Trump, Putin to meet at historic palace
HELSINKI (AP) — US President Donald Trump and Russian President Vladimir Putin will meet today at the Finnish presidential palace in Helsinki that overlooks the Baltic Sea — the same venue where two of their predecessors met in 1990.
Finnish President Sauli Niinisto’s office said Trump and Putin will hold their summit at the 19th-century Presidential Palace, located a stone’s throw away from the capital’s iconic waterfront Market Square.
Putin and Trump have met twice before on the sidelines of international meetings but the Helsinki summit will be their first official stand-alone meeting.
US President George H.W. Bush and Soviet President Mikhail Gorbachev held talks at the same venue in 1990.
To kick off the day, Trump and his wife Melania will join Niinisto and his wife Jenni Haukio for breakfast at Mantyniemi, another presidential residence in Helsinki where the couple lives most of the time. Niinisto will also hold a bilateral meeting with Putin.
Finland, a Nordic nation of 5.5 million, has a long legacy of hosting US-Soviet and US Russian summits due to its geographic location and perceived neutrality.
The last time a summit brought presidential entourages from Moscow and Washington to Helsinki was in March 1997, when US President Bill Clinton and Russian President Boris Yeltsin held talks on arms control and NATO expansion.

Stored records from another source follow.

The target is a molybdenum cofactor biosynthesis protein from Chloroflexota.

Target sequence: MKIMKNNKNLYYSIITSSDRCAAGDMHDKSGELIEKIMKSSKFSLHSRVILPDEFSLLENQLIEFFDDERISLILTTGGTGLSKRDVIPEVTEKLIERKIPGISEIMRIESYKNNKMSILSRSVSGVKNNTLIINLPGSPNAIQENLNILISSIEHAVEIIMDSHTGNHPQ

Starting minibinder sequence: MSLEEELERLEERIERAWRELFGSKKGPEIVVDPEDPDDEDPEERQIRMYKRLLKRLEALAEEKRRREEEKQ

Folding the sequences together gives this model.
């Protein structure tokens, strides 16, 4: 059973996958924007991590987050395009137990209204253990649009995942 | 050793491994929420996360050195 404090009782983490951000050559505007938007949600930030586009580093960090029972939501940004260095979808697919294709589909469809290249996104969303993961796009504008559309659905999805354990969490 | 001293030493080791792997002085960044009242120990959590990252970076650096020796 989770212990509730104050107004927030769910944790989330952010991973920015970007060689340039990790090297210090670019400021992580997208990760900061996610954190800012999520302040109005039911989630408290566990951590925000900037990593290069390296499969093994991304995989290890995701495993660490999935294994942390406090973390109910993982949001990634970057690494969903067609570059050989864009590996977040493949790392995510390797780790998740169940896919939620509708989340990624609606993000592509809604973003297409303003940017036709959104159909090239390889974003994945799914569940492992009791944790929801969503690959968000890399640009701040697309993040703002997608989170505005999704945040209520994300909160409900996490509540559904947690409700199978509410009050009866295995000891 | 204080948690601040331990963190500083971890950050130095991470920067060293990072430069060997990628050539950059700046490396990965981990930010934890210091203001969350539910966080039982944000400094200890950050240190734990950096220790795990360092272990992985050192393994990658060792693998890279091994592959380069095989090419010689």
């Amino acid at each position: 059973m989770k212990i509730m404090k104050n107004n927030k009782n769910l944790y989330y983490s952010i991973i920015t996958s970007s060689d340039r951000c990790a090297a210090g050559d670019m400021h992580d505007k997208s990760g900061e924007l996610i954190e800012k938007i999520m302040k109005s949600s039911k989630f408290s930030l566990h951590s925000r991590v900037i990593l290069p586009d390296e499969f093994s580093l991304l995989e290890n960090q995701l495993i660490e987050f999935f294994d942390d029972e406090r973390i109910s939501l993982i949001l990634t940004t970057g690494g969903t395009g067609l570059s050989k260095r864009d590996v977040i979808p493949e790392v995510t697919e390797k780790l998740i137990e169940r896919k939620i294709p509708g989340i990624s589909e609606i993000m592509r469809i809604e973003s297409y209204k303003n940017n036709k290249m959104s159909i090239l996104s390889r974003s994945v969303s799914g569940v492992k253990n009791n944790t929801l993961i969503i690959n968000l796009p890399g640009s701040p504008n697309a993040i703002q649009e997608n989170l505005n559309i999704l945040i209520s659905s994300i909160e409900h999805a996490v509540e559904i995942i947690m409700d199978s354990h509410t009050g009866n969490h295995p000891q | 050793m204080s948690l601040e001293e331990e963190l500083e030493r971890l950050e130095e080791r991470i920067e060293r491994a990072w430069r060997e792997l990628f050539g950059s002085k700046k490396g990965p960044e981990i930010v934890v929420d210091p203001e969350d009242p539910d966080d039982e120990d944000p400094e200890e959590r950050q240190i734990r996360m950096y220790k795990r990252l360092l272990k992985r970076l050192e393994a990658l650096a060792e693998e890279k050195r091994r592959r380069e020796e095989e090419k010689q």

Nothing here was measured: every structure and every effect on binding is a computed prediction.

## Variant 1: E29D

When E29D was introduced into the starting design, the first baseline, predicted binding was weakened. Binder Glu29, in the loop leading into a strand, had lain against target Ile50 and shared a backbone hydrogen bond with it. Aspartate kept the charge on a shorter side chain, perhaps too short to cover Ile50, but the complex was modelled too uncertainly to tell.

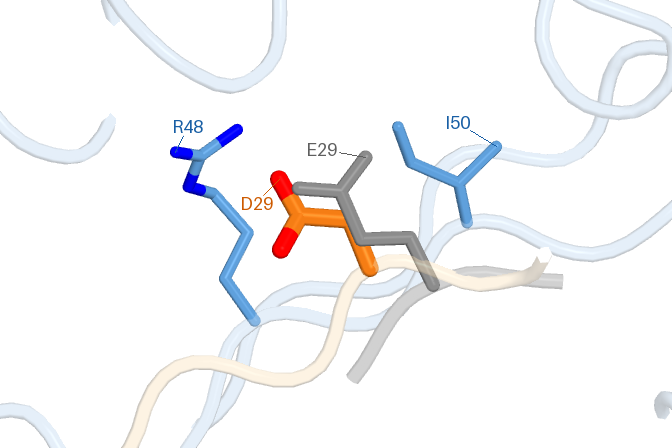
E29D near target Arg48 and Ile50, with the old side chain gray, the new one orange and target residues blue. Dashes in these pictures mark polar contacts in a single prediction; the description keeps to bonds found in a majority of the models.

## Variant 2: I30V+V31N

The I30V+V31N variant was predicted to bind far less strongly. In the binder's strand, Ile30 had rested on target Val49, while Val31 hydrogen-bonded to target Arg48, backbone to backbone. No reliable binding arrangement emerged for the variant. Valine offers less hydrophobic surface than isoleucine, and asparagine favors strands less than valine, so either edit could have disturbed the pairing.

In June, US Marine Corps Gen. Joseph Dunford, chairman of the Joint Chiefs of Staff, met with Gen. Valery Gerasimov, the chief of the Russian military’s General Staff, in a manor house owned by the Finnish state to exchange views on US-Russia military relations, Syria and international security.
Along with the presidents, US Secretary of State Mike Pompeo and Russian Foreign Minister Sergey Lavrov will meet at the Presidential Palace today.
Sari Autio-Sarasmo of the University of Helsinki’s Aleksanteri Institute said the Finnish capital and Vienna, the capital of Austria, were important conduits between the East and the West during the Cold War.
While both European cities were centers of espionage, Helsinki specialized in relaying information and acting as a go-between for world’s two superpowers.
“As a member of the European Union, Finland doesn’t anymore emphasize its neutrality, but strong expertise, particularly on Russia, and good location make Finland a very useful meeting place,” said Autio-Sarasmo, who studies Cold War history.
US President Gerald Ford and Soviet leader Leonid Brezhnev met in Helsinki in 1975 to sign the landmark Helsinki Accords, a watershed commitment to peace, security and human rights.
Finland joined the European Union in 1995, but has remained outside of NATO as a militarily non-aligned nation in a similar way as close Nordic neighbor Sweden.
The 32,292-square-foot Presidential Palace, which underwent a major renovation completed in 2015, has hosted other prominent guests, including Britain’s Queen Elizabeth II and the late (now a saint) Pope John Paul II.
It was built for a wealthy Finnish merchant in the early 19th century on the grounds of a former salt store house.